New violence, setbacks in Mideast

At least three killed in Israeli raid in Nablus

church talks at impasse


JERUSALEM - As Israel and the Palestinians expressed cautious support for a peace conference announced by the Bush administration, Israeli soldiers launched a raid yesterday into the center of Nablus.

An Israeli officer and at least two Palestinians were killed.

The raid underscored that Israeli military operations in the West Bank have not ended.

In Bethlehem, Palestinian and Israeli negotiators remained deadlocked over the siege at the Church of the Nativity.

Yasser Arafat said yesterday in his compound in Ramallah that he was awaiting details about the proposed conference and planned to talk with other Arab leaders about Palestinian participation.

"It is an idea that we welcome, but nothing was agreed upon," Arafat said. "We will consult with all our brother Arab leaders regarding this conference before it convenes."

In Israel, Dore Gold, a senior adviser to Prime Minister Ariel Sharon, said Sharon planned to discuss the conference with President Bush when they meet next week. He noted that Sharon pitched the idea of talks to Secretary of State Colin L. Powell last month.

"Prime Minister Sharon originally proposed a regional conference that would draw together like-minded states that advocate peace and oppose terrorism, and would seek to establish common ground on a variety of regional issues," Gold said. "The two leaders will have to talk next week and compare notes about what the concept of the conference will be."

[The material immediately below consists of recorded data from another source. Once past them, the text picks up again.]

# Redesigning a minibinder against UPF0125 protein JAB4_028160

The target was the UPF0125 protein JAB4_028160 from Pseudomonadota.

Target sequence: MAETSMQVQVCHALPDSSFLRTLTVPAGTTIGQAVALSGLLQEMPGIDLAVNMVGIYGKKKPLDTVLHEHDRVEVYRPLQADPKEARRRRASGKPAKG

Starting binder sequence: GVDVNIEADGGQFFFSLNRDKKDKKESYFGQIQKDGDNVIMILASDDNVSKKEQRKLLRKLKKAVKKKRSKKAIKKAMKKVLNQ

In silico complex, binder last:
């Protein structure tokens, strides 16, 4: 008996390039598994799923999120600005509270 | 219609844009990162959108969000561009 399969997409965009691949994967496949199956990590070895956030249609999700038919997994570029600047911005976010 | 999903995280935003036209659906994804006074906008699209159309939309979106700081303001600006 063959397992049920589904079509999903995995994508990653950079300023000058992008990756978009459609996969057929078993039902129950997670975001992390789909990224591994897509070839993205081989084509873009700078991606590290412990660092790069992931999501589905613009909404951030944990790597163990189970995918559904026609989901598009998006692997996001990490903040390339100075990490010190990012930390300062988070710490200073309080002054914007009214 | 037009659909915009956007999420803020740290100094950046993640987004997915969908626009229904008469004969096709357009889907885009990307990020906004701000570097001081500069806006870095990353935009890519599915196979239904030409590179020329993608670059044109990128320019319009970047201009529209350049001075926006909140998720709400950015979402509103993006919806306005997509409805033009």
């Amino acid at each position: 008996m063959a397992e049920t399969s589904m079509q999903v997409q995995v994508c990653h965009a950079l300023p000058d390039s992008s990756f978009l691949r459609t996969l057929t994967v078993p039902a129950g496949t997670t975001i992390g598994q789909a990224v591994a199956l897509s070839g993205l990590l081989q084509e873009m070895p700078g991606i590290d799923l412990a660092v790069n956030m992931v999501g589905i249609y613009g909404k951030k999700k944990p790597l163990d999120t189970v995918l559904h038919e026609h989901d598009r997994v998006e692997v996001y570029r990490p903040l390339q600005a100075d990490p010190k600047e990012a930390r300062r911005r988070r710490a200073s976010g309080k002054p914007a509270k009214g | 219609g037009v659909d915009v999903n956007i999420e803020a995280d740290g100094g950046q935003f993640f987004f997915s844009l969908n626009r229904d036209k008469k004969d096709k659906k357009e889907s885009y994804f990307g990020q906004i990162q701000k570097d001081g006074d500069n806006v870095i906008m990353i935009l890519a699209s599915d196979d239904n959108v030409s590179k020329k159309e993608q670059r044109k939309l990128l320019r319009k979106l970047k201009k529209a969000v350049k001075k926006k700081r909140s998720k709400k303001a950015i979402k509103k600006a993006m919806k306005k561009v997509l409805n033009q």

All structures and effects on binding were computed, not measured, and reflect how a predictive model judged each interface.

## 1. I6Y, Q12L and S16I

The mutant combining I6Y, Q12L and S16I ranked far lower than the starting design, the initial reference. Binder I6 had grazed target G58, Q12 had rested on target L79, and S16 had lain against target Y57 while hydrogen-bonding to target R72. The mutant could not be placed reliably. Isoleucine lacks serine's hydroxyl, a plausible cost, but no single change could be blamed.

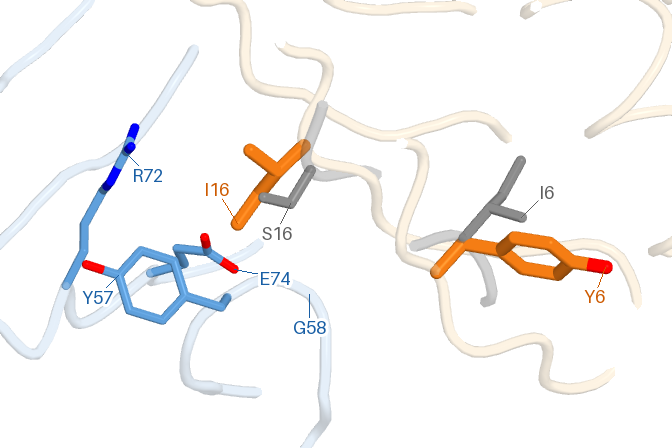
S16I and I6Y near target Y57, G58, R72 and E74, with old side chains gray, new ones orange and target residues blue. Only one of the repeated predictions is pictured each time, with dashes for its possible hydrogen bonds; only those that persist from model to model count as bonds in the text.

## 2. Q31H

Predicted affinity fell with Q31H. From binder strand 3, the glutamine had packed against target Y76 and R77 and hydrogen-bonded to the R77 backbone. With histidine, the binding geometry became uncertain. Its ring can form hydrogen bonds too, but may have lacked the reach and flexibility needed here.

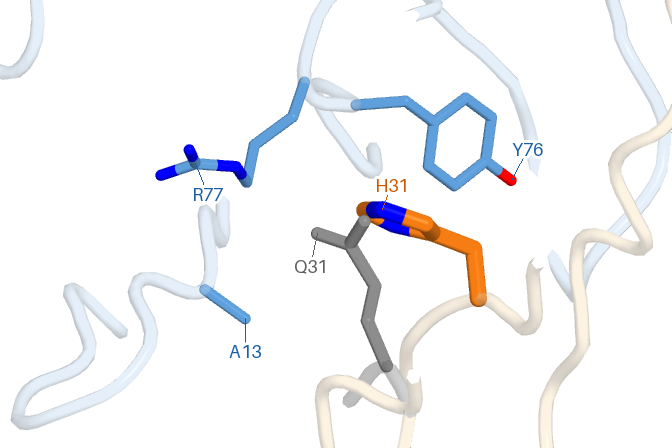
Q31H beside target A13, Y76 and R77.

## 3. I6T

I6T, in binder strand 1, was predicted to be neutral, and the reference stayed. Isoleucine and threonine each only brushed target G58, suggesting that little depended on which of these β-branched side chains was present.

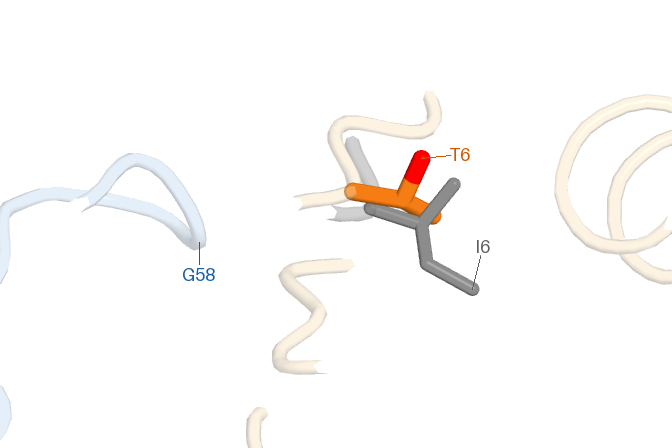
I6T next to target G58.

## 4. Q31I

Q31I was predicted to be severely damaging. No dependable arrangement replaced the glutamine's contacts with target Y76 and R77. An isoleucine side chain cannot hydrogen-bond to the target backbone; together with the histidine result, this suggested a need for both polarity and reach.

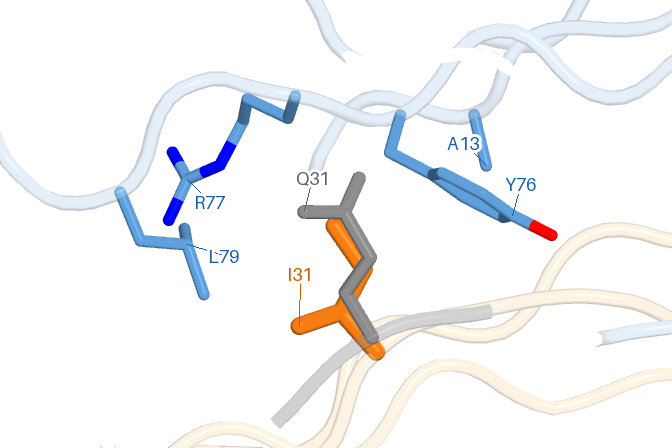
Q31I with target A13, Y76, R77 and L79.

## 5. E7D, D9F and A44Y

Much about the conference, which the Bush administration unexpectedly unveiled Thursday, remains unresolved, including its goals and topics of discussion.

But officials in Washington have emphasized that it would be a meeting of foreign ministers, not heads of state, a plan that seemed intended to sidestep Sharon's refusal to negotiate with Arafat because of Israel's belief that he sponsors terrorism.

Palestinians said Israeli tanks and armored vehicles arrived in Nablus at 3 a.m. yesterday and headed for a row of storefronts outside the casbah, the ancient marketplace that was the scene of heavy fighting in April. At least 75 people were killed last month during an Israeli incursion there.

Two tanks and scores of soldiers surrounded an ornate stone building, according to Ali, a Palestinian who lives nearby and refused give his full name.

After soldiers shouted "Open the door!" and ran into a building, bursts of gunfire were heard, followed by grenade explosions, witnesses said.

"I saw one soldier on the ground," Ali said. "He wasn't moving at all."

Ali said the Israelis eventually fired a tank round into the building's second floor, silencing the gunfire. An armored bulldozer demolished the building.

The Israeli military said Maj. Aviyahu Yaacov, 24, was killed, another officer was seriously wounded, and a third soldier was slightly wounded. One Palestinian militant was killed in the raid, and at least four suspected militants were captured.

Yesterday afternoon, two young men who identified themselves as student members of Hamas, the militant Palestinian group, said Israelis had killed Ali Hodairy, a 24-year-old Hamas leader. The Israeli military said Hodairy was a bomb-maker.

A Palestinian policeman was also killed, residents said.

At the Church of the Nativity in Bethlehem, where about 160 people are besieged and food is said to have run out two weeks ago, once-promising negotiations reached a new impasse.

Palestinian negotiators said yesterday afternoon that they had reached a deal with the Israelis to allow food into the compound. But the agreement broke down, they said, when the Israelis said food could enter only if the Palestinians provided a roster of the people in the compound.

The only agreement the two sides were able to reach yesterday was on the evacuation of four ill Palestinian men.

Hanna Nasser, Bethlehem's mayor and a member of the Palestinian negotiation team, said he was angry about the breakdown, charging that the Israelis had further eroded trust. He said that if the two sides could not get past discussions of food, they would not be able to agree on the more difficult matter of a settlement to end the siege, entering its second month.